Segment Open

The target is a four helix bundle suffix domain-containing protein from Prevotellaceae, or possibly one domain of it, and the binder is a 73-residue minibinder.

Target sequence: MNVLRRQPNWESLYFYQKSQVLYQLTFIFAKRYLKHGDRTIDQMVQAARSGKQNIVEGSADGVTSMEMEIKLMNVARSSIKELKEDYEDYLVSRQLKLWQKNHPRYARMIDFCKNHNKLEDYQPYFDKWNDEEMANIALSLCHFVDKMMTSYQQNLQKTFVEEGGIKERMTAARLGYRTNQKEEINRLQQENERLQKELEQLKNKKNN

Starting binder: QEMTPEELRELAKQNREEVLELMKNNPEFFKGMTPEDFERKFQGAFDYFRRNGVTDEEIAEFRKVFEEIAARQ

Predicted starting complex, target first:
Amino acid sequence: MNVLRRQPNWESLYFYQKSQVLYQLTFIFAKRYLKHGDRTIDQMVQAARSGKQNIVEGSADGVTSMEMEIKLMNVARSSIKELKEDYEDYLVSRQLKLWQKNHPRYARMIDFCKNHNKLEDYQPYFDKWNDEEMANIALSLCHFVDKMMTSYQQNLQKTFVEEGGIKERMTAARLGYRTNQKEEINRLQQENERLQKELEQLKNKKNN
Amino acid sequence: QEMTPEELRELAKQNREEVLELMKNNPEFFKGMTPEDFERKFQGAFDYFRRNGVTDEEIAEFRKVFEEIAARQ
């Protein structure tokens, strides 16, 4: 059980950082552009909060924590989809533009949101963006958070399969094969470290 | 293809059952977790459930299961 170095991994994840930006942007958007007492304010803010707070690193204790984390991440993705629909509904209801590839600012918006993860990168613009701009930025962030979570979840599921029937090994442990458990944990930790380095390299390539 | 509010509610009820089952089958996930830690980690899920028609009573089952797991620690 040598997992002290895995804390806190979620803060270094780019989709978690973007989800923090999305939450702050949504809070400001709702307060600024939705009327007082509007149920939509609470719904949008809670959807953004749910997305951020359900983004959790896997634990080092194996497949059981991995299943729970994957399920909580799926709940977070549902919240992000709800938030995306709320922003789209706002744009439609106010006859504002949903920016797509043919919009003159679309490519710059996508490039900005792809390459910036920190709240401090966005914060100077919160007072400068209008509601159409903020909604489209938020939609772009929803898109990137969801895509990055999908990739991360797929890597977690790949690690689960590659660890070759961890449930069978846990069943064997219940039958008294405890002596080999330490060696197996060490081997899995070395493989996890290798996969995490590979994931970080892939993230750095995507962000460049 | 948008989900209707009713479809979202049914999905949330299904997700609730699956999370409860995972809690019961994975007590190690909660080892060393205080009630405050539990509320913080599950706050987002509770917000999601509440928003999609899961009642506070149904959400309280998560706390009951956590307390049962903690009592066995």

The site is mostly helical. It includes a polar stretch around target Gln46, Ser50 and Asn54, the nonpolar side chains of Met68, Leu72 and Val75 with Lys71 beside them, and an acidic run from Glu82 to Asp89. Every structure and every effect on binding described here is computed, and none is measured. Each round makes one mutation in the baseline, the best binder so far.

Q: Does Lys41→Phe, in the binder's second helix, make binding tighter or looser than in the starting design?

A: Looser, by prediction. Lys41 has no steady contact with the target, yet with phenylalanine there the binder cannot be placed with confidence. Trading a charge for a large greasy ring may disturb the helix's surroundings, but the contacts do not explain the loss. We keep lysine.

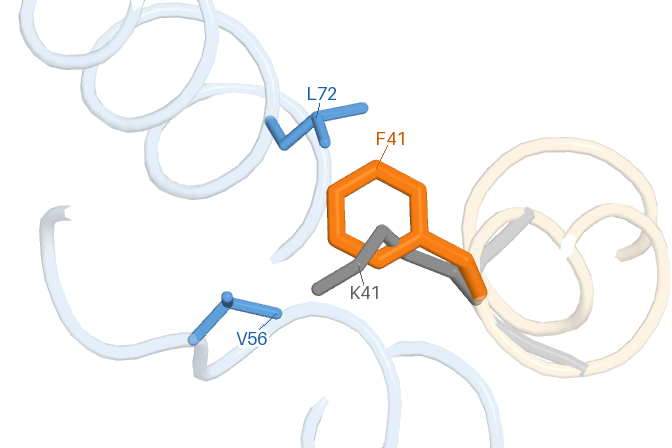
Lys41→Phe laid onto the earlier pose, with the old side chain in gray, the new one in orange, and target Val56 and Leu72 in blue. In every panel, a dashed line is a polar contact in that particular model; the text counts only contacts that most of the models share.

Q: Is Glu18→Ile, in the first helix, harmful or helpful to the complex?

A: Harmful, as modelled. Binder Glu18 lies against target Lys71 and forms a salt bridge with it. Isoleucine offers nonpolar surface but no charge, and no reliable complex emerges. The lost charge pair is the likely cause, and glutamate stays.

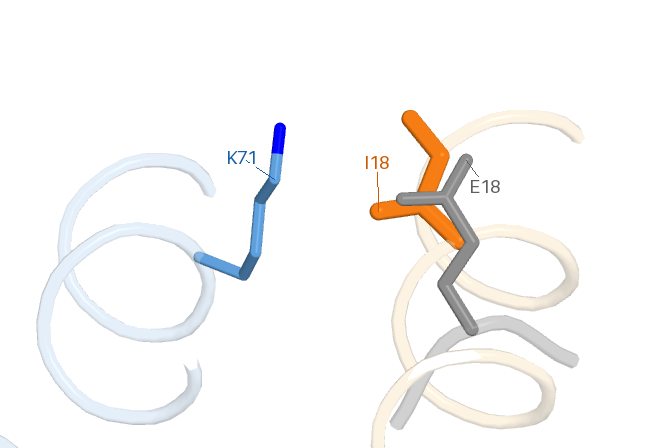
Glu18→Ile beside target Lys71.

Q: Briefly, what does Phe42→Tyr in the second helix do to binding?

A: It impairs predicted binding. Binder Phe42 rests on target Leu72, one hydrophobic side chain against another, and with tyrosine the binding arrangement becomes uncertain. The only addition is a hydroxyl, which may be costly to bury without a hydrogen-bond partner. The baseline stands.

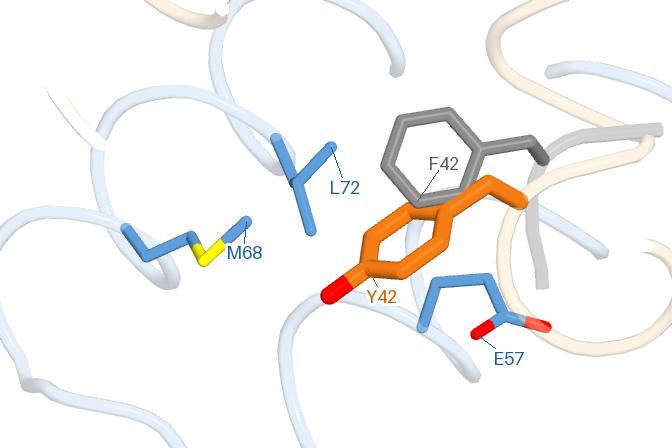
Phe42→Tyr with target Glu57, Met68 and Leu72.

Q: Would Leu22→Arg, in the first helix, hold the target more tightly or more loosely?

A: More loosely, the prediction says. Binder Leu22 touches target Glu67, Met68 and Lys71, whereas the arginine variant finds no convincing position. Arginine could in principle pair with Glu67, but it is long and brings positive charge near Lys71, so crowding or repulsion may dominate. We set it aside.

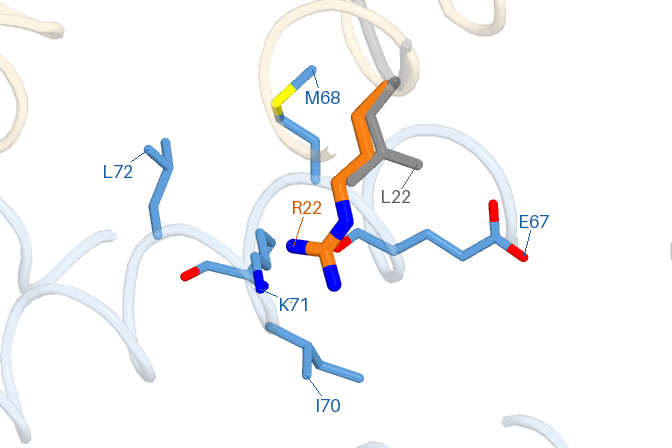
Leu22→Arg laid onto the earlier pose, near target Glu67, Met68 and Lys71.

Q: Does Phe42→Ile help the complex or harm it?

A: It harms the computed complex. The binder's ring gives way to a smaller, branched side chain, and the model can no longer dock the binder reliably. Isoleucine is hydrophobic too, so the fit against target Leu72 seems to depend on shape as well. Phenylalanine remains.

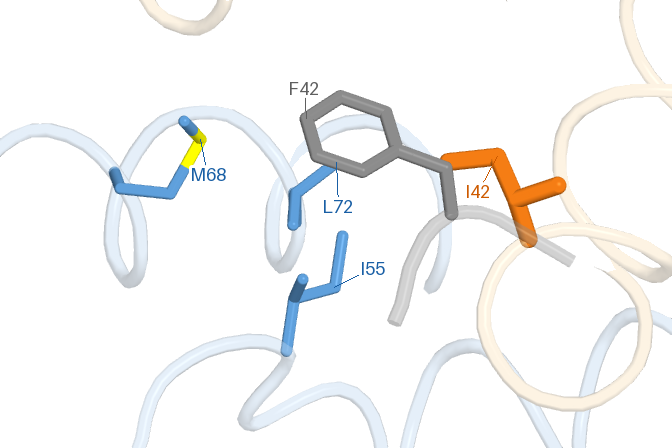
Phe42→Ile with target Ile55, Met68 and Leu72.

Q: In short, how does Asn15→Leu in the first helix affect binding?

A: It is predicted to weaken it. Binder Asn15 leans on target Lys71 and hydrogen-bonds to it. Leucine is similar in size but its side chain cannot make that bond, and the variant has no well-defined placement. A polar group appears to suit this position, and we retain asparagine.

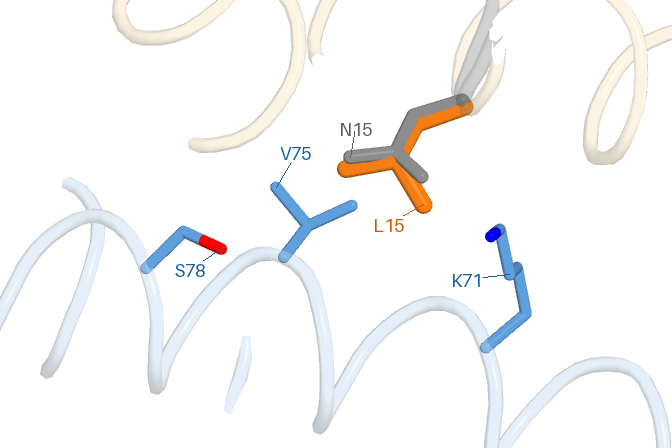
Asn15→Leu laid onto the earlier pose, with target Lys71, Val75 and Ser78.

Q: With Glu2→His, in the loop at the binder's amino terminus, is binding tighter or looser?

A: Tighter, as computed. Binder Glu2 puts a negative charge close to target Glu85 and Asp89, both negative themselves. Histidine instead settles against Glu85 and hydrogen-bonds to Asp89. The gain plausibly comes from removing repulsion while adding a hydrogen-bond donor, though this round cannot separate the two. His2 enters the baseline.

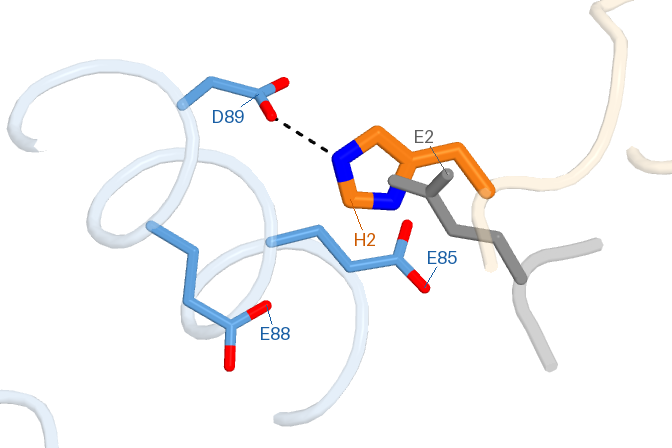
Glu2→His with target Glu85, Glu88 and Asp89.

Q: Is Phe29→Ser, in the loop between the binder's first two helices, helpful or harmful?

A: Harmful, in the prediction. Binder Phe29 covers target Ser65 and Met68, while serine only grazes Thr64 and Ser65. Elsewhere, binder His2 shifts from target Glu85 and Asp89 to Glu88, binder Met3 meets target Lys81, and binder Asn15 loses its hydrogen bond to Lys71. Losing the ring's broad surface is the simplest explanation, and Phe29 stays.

Segment Closed
Segment Open

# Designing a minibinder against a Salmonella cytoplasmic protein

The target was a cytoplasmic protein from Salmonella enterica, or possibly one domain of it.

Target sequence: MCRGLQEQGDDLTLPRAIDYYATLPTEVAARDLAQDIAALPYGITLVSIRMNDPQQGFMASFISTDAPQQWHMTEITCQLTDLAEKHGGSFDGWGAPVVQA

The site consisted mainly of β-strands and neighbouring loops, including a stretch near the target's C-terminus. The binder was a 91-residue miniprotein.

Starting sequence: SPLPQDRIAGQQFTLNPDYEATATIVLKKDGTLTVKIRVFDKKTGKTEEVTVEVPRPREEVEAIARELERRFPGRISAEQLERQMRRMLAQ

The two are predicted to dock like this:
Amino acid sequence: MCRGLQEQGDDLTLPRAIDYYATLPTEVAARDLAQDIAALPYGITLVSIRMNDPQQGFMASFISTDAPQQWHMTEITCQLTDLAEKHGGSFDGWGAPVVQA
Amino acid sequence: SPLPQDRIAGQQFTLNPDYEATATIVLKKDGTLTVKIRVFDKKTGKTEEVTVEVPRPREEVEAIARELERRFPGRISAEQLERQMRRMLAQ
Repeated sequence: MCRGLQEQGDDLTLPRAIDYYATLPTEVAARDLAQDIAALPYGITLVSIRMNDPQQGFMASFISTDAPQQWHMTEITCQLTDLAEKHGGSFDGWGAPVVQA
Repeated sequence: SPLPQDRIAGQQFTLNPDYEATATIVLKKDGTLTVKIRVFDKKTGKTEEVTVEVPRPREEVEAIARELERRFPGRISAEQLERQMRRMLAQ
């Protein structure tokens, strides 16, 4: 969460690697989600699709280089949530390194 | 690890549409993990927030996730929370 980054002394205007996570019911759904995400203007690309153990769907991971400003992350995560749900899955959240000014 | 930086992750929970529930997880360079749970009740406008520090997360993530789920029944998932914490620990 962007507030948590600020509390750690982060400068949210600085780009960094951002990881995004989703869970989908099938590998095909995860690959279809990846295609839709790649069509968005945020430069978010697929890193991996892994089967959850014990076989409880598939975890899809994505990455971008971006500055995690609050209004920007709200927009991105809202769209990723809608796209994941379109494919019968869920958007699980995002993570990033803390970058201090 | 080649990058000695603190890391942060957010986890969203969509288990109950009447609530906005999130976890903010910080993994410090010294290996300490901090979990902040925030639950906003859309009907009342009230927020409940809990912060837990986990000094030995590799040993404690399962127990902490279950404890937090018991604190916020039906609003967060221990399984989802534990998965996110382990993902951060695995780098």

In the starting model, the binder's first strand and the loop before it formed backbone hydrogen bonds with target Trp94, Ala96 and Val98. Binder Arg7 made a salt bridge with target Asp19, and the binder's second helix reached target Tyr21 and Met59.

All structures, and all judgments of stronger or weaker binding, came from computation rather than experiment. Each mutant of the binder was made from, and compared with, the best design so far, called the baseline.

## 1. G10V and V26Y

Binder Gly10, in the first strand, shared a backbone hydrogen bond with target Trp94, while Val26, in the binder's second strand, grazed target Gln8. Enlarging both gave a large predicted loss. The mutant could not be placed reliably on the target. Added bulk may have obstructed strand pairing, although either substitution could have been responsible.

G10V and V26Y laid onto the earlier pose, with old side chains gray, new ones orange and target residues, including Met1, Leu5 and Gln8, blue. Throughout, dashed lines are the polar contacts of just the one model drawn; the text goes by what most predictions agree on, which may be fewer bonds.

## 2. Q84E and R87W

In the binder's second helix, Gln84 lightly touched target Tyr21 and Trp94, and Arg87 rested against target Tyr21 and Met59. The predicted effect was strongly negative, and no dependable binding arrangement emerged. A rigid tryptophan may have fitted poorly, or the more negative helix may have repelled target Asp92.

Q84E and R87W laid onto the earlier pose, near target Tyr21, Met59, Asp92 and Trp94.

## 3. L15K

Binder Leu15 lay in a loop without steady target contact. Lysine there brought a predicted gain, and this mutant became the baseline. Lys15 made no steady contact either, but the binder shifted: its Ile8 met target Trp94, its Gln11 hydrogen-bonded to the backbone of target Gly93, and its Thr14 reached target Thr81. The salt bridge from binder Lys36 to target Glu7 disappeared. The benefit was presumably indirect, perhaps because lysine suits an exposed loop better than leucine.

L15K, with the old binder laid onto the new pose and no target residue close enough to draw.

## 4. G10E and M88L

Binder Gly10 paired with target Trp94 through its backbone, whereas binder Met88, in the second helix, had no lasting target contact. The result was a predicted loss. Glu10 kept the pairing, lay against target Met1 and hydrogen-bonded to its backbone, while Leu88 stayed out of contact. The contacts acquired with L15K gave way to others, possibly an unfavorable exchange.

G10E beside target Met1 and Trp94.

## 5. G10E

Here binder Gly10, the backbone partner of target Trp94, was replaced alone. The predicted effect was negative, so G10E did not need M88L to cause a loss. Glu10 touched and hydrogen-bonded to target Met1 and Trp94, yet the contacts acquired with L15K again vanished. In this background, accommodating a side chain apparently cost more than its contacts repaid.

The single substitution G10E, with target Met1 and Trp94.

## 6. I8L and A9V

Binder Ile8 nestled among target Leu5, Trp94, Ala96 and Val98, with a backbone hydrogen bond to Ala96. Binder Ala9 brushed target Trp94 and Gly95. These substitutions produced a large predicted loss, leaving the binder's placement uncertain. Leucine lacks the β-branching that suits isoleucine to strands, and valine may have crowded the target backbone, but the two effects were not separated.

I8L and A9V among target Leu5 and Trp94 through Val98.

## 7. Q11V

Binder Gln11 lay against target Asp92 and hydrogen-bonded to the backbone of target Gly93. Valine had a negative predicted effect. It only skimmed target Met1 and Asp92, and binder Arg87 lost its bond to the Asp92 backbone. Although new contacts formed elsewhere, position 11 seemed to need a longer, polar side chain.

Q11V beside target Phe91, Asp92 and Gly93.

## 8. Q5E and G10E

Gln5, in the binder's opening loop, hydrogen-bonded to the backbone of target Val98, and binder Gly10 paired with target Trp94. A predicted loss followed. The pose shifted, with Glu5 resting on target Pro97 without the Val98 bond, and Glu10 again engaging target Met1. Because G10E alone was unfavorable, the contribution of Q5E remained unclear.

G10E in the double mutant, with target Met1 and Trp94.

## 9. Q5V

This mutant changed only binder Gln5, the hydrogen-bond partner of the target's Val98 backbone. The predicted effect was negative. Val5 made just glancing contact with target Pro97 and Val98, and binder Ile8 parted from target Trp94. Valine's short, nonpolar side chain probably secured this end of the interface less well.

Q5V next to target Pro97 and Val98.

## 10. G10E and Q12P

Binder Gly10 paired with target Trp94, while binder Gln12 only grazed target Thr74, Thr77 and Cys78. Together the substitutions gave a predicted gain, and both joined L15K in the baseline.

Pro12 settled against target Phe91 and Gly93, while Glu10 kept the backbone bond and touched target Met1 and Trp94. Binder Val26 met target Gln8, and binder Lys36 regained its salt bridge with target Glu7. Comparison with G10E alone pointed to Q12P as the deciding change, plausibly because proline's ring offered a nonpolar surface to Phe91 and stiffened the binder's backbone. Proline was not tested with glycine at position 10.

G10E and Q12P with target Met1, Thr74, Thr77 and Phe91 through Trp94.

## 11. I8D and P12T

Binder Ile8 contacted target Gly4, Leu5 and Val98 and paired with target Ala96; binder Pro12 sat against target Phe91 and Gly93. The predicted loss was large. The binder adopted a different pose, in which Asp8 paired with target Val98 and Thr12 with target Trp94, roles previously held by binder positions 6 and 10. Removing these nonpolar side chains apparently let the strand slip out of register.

Segment Closed

What you need to do
Would you print, exactly as written, every line above from the one holding "Lys41→Phe laid onto" through the one holding "Q: Is Glu18→Ile, in", with both included and no other lines?

Answer to the exercise
Lys41→Phe laid onto the earlier pose, with the old side chain in gray, the new one in orange, and target Val56 and Leu72 in blue. In every panel, a dashed line is a polar contact in that particular model; the text counts only contacts that most of the models share.

Q: Is Glu18→Ile, in the first helix, harmful or helpful to the complex?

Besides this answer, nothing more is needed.